Conundrum Surrounding GST On Online Gaming In India

Lumikai (an Indian gaming venture fund), in its recently released report, has lowered revenue forecast for the domestic online gaming industry. The report projects the industry to achieve USD 7.5 billion revenue mark by FY 28, which is a sharp drop from its earlier projected mark of USD 8.6 billion for FY 27. The drop is attributable to the recently imposed 28% GST on online gaming at full face value of stakes placed (and not on platform fees). The decision was taken in the 50th GST Council Meeting (held in July, 2023) and the Amendment Bill was subsequently passed by the Parliament in August. The 28% GST law got enforced from 1 October, 2023 and will be reviewed after 6 months of applicability.

Earlier, 28% GST on face value of stakes was imposed on only games of chance like gambling and betting. On games of skill which are not merely based on chance but on knowledge and expertise of players such as puzzles, card games and dream 11, there existed a GST rate of 18% on platform fees. However, now the government has removed the distinction between game of chance and game of skills and made a uniform tax law for them. This article will take a look at both the government’s stand as well as the gaming industry’s standard and give a final opinion on the issue.

Stand Taken By The Government

The final GoM removed the distinction of classifying online games into skill or chance, as it complicated tax calculations. Instead, they decided to make it uniform. The government opines that the distinction between games of skill and chance makes a loophole and the gaming companies take advantage by justifying their games as requiring skills to avoid paying taxes. The decision to impose GST on the turnover is anticipated to significantly increase revenue collection, potentially by a factor of ten. In an interview with the Economic Times, Revenue Secretary Sanjay Malhotra expressed this expectation. Emphasis has also been laid on discouraging youth from playing online games as the same is considered morally wrong and unethical by society.

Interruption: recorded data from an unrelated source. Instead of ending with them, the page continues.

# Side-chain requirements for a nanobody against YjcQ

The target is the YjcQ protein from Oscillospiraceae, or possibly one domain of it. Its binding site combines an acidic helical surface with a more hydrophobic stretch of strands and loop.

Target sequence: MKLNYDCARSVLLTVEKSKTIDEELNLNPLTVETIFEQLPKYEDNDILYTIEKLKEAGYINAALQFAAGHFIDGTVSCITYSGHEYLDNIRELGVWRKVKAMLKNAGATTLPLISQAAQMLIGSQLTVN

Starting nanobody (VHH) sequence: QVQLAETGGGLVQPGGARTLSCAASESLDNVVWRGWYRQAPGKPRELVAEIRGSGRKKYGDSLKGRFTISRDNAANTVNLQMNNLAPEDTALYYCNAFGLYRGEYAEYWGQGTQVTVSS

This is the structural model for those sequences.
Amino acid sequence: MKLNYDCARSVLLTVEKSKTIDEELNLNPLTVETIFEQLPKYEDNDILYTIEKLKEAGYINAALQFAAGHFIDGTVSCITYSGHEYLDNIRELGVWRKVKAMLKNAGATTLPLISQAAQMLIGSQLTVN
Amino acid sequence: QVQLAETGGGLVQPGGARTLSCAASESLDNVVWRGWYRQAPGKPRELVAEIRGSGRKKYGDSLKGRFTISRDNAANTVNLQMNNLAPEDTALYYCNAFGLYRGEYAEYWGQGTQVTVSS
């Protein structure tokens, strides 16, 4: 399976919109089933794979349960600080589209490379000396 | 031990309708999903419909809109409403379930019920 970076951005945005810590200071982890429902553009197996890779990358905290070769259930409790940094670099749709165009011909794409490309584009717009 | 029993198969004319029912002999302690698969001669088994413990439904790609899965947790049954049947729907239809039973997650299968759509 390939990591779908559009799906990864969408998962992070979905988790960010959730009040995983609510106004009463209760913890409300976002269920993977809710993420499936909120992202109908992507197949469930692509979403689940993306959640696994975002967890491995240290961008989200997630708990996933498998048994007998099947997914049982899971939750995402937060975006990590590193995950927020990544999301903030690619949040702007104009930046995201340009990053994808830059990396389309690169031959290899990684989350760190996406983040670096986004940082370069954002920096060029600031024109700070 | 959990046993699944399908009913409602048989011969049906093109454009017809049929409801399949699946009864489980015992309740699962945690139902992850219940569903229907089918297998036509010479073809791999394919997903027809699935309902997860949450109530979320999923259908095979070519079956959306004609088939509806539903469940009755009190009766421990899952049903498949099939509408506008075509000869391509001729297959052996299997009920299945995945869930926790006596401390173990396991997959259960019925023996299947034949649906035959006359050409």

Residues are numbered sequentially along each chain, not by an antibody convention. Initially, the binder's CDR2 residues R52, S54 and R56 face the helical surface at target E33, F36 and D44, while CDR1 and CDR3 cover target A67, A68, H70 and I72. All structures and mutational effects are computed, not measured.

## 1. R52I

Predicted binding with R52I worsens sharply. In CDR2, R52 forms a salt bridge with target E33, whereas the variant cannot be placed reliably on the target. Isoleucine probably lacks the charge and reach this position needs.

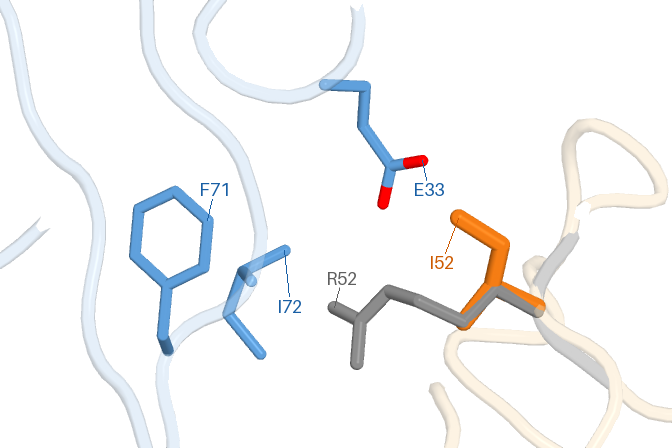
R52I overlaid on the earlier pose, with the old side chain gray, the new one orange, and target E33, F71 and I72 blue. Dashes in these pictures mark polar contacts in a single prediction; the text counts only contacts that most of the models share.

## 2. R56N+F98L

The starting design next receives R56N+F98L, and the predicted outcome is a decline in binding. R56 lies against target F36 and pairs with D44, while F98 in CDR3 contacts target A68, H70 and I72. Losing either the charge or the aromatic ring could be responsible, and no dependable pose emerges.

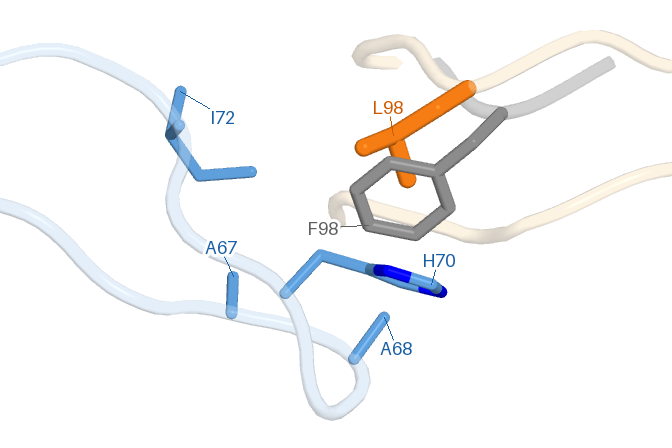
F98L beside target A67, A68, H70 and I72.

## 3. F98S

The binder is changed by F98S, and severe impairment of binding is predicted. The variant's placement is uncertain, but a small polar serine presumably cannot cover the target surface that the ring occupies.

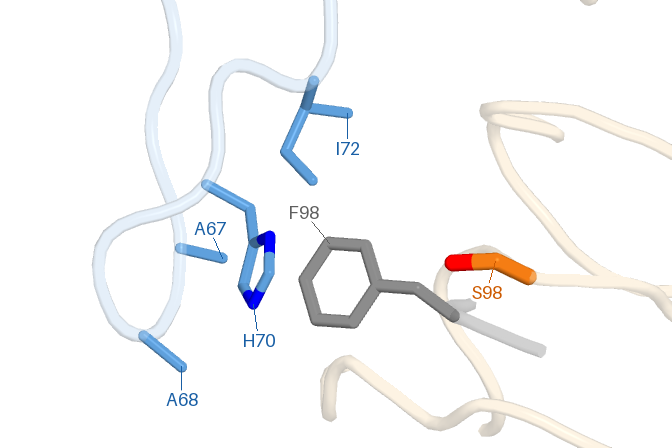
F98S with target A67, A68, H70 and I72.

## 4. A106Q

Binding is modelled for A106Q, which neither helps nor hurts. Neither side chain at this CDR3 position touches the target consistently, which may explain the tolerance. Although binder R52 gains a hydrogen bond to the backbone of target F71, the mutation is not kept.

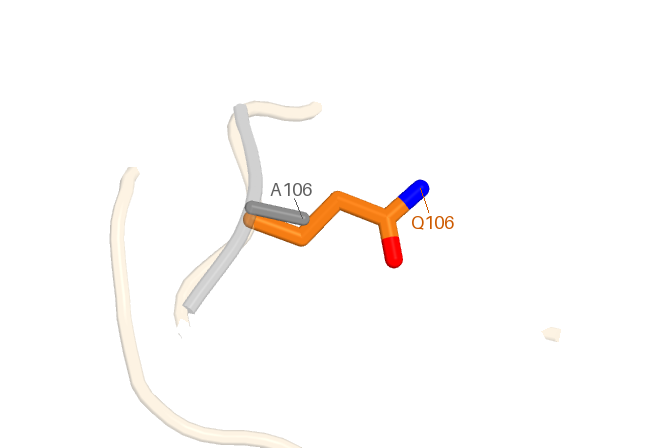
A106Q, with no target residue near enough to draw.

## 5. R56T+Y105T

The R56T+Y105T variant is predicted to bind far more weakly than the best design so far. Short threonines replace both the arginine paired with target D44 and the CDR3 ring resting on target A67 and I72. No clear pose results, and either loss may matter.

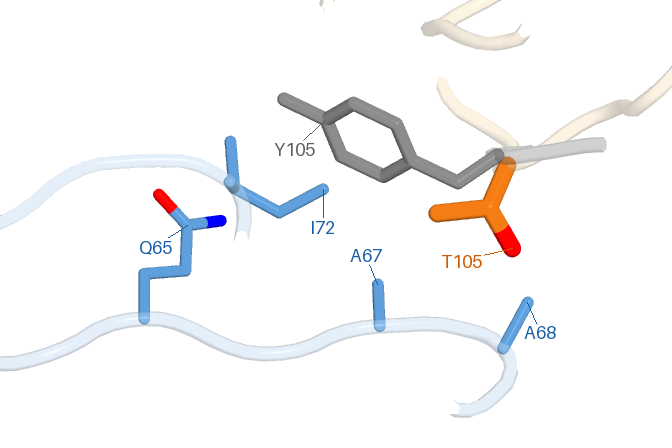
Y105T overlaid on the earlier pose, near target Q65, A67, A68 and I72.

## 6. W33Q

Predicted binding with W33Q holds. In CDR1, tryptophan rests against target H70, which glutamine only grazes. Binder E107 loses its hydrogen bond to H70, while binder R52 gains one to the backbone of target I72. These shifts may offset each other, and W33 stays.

Highlights Of The Gom Report

  1. The GoM report heavily relies on the judgment of the Hon’ble Supreme Court in the case of Skill Lotto Solutions Pvt. Ltd. Vs. Union of India (UOI) and Others [2020 (43) G.S.T.L. 289 (S.C.)]. It suggests that when determining the taxability of activities such as casinos, online gaming, and horse racing, the principles established in the Skill Lotto case should be taken into account.
  2. Drawing from the Skill Lotto case, the report concludes that online gaming also constitutes the supply of an actionable claim and, as a result, should be subject to a 28% tax on the full-face value.
  3. The report warns that applying different tax treatments to these activities may lead to legal disputes, particularly in the context of lotteries.

Perspective Of The Gaming Industry

As per the gaming industry, the imposition of a 28% GST on online gaming is poised to make a substantial impact on the online gaming industry and its various stakeholders in India. First, it will lead to an increase in cost for the end users. As previously mentioned, end users will be required to pay a 28% GST on the full entry amount, irrespective of whether they win or lose. This will result in their effective tax burden surging to over three times in the current scenario.